▶ [Exercise]
The word to look for is "chain". Report every line of the entries below that has it.

Data excerpts
((

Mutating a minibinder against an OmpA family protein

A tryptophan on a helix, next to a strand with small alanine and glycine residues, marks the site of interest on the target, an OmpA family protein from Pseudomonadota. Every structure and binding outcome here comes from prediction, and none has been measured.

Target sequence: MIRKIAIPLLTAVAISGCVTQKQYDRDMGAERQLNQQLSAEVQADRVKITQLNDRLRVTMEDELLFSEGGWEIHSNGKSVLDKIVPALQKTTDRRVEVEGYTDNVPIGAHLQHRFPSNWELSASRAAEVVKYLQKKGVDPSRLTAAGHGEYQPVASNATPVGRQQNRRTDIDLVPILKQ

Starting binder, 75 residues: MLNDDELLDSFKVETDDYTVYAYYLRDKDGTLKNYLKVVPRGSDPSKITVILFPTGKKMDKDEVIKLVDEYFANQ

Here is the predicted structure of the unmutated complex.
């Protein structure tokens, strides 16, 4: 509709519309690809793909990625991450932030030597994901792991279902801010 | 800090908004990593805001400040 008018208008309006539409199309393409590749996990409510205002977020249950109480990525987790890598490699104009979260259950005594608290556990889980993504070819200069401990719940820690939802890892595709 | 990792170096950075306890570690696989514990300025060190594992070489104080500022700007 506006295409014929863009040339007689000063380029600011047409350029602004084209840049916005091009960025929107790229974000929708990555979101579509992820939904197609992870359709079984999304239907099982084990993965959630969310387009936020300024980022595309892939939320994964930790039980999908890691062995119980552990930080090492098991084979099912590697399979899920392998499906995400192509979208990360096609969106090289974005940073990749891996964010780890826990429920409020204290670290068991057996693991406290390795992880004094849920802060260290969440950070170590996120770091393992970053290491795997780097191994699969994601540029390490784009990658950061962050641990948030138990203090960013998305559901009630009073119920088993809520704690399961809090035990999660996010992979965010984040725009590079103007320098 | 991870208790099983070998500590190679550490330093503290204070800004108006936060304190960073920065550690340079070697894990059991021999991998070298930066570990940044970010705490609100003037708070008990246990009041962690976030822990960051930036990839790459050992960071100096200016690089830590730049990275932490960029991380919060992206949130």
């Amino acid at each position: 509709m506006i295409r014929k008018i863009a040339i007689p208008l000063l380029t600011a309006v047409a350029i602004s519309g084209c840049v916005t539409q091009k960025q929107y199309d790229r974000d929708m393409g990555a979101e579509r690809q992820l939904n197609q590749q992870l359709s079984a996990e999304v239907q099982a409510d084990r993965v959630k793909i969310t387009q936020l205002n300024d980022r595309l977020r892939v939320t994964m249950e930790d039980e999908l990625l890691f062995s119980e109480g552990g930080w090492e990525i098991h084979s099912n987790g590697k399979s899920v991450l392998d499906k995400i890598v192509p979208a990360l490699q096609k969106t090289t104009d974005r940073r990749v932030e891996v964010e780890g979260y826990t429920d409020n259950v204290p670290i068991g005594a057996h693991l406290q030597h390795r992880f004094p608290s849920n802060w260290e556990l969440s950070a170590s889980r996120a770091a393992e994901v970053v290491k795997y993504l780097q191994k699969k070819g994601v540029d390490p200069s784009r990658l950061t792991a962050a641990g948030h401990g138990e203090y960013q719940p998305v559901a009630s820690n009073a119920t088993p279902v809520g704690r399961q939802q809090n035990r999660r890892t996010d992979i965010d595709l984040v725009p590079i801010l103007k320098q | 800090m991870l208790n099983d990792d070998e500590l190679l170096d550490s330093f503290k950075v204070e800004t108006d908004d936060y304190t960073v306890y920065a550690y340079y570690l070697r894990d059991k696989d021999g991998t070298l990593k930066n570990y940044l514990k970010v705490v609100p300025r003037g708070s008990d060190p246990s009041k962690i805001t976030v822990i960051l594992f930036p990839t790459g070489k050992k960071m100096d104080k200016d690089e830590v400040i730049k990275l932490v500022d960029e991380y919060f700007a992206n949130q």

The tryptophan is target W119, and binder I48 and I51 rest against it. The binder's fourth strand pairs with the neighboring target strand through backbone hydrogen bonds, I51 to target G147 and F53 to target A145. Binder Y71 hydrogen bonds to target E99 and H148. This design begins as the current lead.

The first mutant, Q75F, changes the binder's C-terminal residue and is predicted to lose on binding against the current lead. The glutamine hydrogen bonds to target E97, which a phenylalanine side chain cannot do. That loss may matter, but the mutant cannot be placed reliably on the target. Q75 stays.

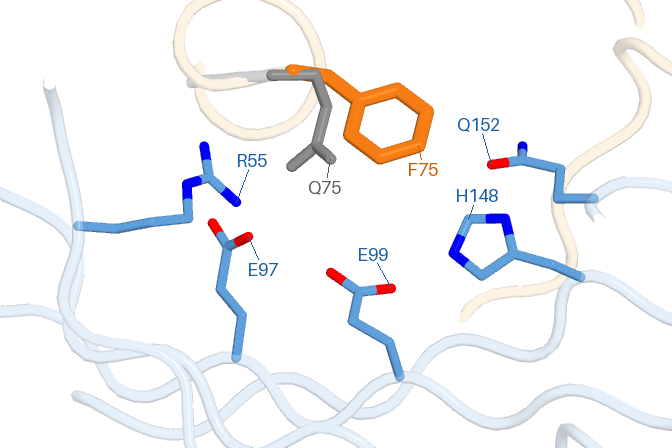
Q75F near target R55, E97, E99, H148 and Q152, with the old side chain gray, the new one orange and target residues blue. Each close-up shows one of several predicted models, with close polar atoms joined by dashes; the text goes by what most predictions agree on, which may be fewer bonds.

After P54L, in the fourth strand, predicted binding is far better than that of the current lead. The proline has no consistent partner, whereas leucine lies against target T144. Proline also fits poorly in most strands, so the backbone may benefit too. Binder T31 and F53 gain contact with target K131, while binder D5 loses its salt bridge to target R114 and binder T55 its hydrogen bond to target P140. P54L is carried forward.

))

▶ [Finished task]
The first mutant, Q75F, changes the binder's C-terminal residue and is predicted to lose on binding against the current lead. The glutamine hydrogen bonds to target E97, which a phenylalanine side chain cannot do. That loss may matter, but the mutant cannot be placed reliably on the target. Q75 stays.
Q75F near target R55, E97, E99, H148 and Q152, with the old side chain gray, the new one orange and target residues blue. Each close-up shows one of several predicted models, with close polar atoms joined by dashes; the text goes by what most predictions agree on, which may be fewer bonds.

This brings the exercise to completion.